Give a count of the lines below that have the string "containing" in them, with no other words.

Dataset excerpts
______________________________

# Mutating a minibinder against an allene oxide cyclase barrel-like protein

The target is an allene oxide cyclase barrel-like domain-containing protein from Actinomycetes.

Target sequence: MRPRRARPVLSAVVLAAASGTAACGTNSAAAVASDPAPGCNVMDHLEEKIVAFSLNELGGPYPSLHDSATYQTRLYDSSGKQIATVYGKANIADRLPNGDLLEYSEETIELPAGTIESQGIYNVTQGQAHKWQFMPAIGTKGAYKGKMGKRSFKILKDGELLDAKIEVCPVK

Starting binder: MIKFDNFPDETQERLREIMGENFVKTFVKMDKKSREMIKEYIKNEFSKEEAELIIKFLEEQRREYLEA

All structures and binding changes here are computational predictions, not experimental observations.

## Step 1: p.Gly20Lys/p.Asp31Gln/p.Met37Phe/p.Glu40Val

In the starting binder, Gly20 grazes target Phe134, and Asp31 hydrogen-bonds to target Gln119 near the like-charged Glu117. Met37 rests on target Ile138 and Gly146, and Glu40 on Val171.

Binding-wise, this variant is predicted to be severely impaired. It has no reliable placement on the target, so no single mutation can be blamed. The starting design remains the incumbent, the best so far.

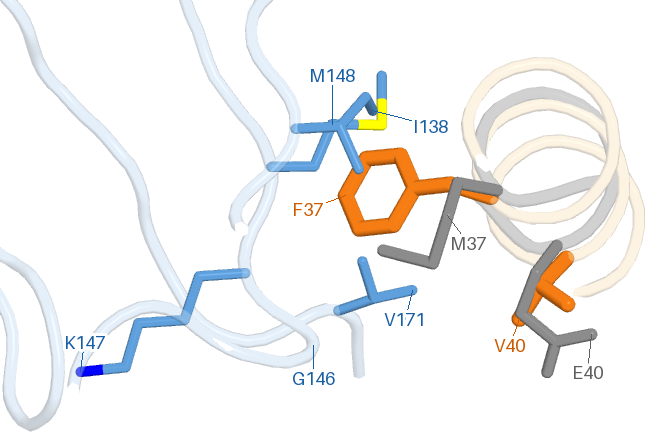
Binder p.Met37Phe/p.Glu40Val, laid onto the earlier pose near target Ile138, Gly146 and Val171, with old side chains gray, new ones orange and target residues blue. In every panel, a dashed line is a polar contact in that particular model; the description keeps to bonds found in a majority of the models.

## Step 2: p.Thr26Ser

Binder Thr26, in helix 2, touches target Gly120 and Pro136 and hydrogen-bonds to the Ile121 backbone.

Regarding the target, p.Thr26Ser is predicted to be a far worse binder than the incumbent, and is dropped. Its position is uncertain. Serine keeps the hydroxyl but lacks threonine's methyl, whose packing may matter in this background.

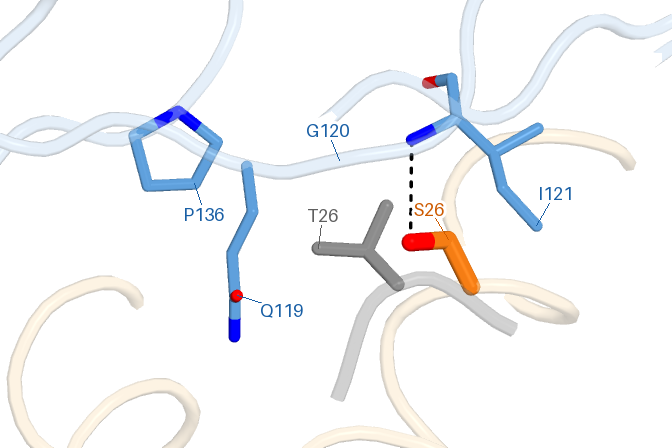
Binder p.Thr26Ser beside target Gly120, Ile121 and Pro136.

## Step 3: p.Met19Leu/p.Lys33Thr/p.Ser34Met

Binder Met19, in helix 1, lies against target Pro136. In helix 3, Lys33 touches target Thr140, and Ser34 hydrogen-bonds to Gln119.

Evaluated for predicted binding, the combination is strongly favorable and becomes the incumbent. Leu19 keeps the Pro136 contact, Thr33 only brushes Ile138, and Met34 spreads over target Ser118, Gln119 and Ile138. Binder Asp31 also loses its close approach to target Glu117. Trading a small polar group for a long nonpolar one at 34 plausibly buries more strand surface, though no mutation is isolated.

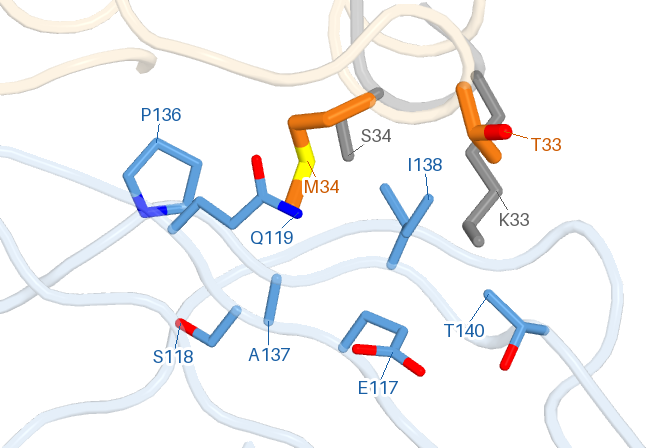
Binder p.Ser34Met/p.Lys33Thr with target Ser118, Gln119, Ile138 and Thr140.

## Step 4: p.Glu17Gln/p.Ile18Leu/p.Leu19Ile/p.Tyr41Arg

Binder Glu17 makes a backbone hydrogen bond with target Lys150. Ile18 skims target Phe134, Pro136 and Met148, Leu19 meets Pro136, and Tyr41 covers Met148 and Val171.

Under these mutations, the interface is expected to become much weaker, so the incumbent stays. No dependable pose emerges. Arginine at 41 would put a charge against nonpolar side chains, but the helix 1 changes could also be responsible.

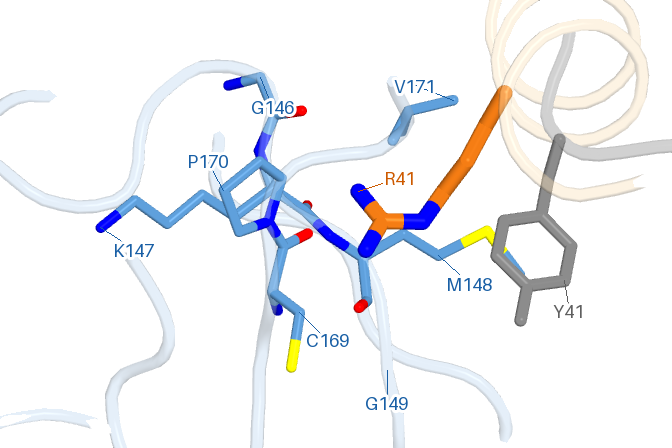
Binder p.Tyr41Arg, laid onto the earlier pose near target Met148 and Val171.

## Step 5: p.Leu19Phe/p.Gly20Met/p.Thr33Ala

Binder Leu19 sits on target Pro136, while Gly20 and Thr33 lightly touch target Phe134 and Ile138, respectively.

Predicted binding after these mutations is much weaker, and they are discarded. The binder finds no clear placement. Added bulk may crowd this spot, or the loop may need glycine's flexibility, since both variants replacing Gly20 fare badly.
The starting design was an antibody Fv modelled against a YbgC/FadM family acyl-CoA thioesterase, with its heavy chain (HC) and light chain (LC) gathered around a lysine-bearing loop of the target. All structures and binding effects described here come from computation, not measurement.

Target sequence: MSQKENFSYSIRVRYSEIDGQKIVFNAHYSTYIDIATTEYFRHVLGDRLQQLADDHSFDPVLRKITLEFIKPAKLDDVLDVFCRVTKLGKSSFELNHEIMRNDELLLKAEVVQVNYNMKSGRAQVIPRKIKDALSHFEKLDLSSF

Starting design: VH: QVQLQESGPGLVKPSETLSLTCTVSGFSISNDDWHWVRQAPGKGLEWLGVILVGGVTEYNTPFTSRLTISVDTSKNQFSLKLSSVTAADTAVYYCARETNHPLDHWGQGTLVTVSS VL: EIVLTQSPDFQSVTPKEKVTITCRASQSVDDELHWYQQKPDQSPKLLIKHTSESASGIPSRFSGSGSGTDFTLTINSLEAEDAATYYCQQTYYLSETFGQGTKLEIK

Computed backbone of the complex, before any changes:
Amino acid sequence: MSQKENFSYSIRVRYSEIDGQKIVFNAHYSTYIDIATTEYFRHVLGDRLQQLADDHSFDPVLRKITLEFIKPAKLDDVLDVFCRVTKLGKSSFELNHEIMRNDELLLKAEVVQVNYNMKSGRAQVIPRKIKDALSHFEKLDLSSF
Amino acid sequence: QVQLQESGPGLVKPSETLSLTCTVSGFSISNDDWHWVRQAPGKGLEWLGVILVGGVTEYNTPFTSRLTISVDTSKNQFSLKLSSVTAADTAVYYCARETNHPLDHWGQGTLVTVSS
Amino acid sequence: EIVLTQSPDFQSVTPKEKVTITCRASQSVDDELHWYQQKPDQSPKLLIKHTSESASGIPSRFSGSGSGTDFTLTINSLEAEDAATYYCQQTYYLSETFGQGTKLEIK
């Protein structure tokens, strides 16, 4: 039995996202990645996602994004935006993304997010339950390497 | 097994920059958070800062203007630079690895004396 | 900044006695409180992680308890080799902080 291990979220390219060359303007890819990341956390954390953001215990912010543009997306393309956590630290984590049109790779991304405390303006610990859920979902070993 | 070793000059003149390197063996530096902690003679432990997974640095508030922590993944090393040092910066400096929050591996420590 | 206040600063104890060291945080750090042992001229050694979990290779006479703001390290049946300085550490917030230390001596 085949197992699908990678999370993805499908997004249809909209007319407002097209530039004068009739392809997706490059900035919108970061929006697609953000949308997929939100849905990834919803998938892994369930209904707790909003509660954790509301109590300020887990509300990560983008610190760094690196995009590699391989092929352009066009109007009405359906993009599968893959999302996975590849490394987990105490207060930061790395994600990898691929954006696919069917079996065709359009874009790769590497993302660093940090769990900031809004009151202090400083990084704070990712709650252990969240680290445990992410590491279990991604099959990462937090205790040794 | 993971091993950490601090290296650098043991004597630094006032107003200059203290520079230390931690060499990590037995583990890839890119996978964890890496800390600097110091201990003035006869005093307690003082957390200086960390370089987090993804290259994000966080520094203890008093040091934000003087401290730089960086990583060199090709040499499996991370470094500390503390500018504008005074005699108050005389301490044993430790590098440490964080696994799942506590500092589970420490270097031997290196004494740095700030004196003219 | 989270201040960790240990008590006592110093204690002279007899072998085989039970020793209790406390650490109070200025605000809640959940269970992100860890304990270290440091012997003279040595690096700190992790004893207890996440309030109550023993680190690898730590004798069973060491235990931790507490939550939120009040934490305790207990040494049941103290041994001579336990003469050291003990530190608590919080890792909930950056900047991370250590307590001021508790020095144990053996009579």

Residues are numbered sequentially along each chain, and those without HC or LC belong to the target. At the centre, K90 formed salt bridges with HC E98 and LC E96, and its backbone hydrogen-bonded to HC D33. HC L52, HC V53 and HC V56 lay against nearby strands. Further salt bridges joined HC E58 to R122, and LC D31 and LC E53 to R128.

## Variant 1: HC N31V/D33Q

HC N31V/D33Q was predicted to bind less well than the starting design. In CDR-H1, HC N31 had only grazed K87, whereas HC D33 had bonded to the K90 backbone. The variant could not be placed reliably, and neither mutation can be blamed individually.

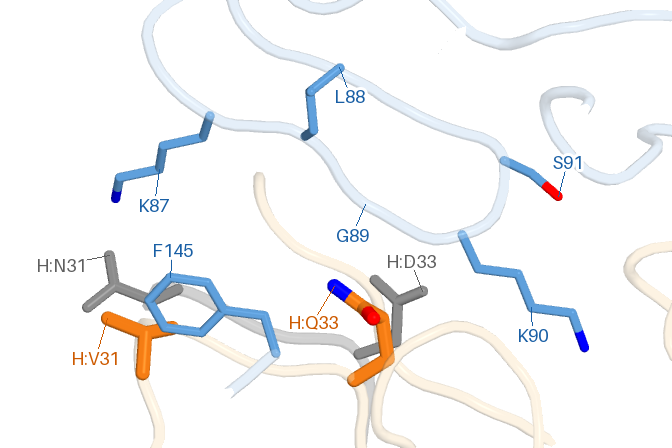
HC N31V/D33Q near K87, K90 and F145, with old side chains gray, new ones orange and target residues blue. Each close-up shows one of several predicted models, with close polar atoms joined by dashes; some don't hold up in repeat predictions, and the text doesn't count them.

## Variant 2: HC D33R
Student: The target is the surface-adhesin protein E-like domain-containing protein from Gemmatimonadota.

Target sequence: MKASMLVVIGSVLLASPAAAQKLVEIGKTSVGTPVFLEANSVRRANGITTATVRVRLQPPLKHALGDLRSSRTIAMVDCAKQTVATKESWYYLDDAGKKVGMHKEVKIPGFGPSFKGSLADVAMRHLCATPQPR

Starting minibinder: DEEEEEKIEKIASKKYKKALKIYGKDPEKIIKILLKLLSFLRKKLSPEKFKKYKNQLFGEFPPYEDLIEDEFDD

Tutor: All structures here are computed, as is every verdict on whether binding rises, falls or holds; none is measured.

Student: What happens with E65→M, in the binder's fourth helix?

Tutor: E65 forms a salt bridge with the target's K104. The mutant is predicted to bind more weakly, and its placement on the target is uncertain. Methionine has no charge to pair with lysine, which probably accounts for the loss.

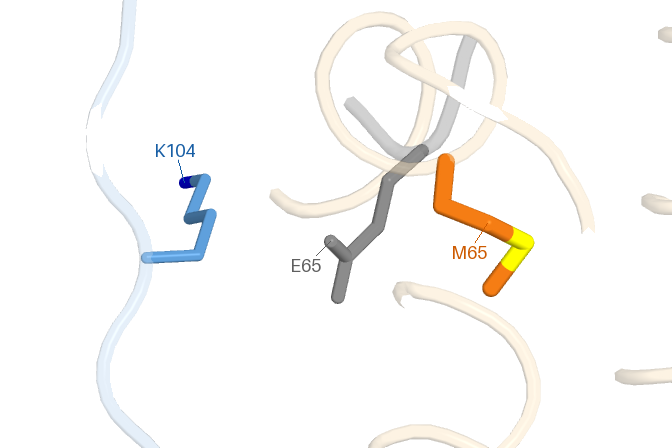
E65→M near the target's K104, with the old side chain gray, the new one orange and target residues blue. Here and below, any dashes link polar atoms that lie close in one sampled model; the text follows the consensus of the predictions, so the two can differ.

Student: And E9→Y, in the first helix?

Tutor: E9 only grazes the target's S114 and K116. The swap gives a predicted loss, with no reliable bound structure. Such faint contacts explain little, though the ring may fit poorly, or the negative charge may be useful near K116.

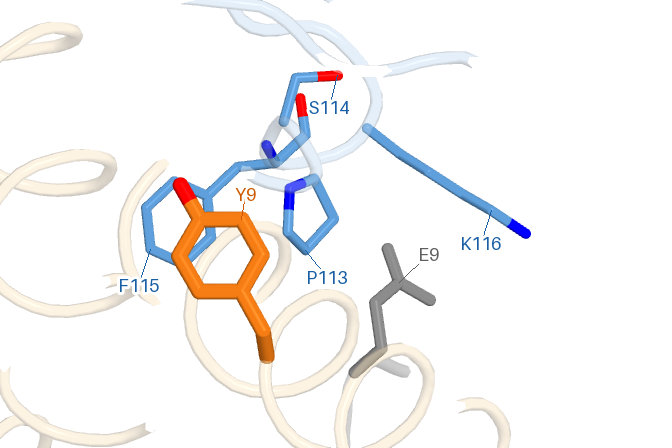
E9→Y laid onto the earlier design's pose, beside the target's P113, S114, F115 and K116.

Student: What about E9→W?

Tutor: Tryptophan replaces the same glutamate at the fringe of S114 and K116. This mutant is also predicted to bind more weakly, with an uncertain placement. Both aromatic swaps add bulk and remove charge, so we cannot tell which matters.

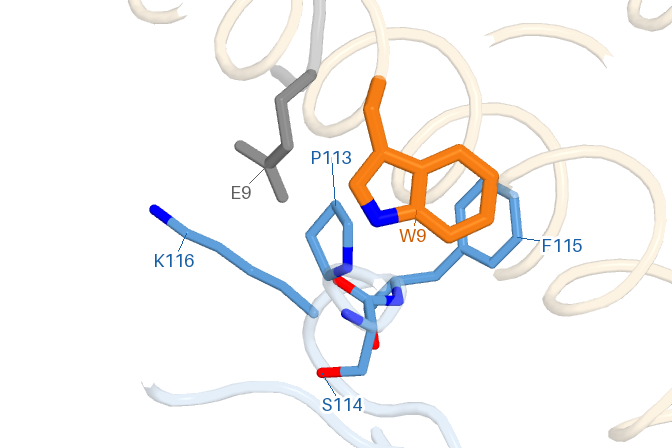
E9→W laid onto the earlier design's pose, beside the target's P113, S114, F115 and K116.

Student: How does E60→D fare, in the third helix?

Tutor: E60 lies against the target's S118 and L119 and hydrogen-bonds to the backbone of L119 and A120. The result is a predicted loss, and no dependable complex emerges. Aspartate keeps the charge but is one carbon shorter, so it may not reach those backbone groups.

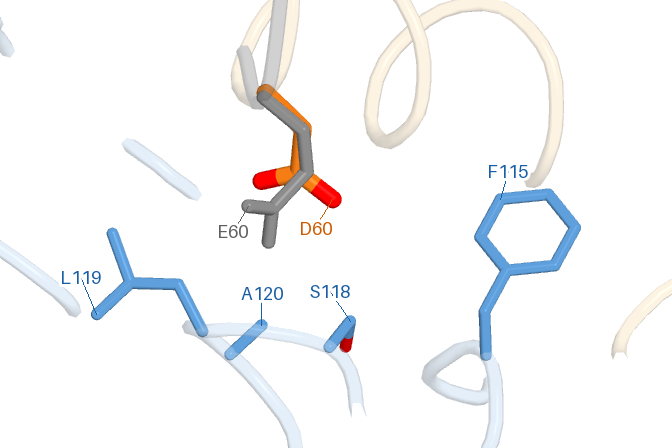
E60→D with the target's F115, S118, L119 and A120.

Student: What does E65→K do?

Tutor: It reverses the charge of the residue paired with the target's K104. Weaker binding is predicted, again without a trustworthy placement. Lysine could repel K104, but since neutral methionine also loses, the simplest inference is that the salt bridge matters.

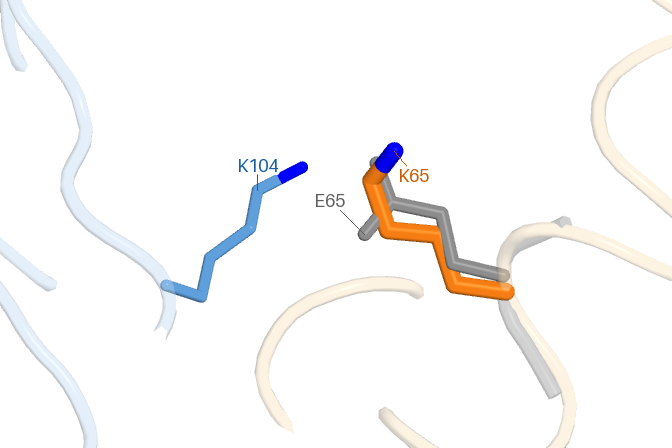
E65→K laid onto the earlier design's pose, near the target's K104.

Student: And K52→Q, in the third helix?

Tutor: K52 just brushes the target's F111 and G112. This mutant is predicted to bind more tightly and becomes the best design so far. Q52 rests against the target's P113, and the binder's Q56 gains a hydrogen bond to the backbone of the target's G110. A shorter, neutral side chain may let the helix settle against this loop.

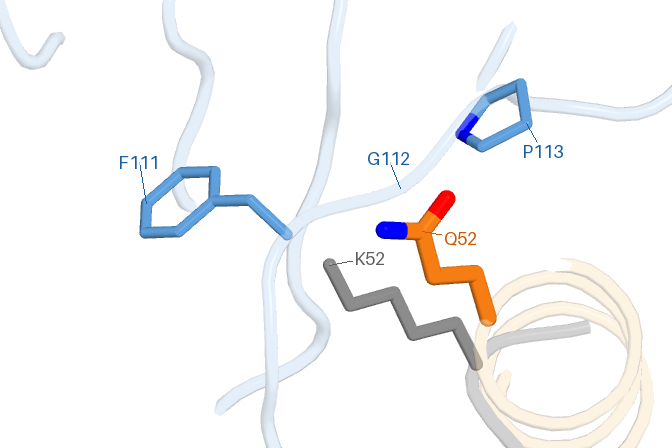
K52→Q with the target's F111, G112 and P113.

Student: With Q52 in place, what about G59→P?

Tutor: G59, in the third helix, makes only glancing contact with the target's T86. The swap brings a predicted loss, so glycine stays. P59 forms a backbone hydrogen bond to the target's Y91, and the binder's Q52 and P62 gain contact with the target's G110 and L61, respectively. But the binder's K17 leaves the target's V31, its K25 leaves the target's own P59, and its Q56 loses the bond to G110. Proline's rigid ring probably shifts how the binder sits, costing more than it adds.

______________________________

Output of the exercise: 2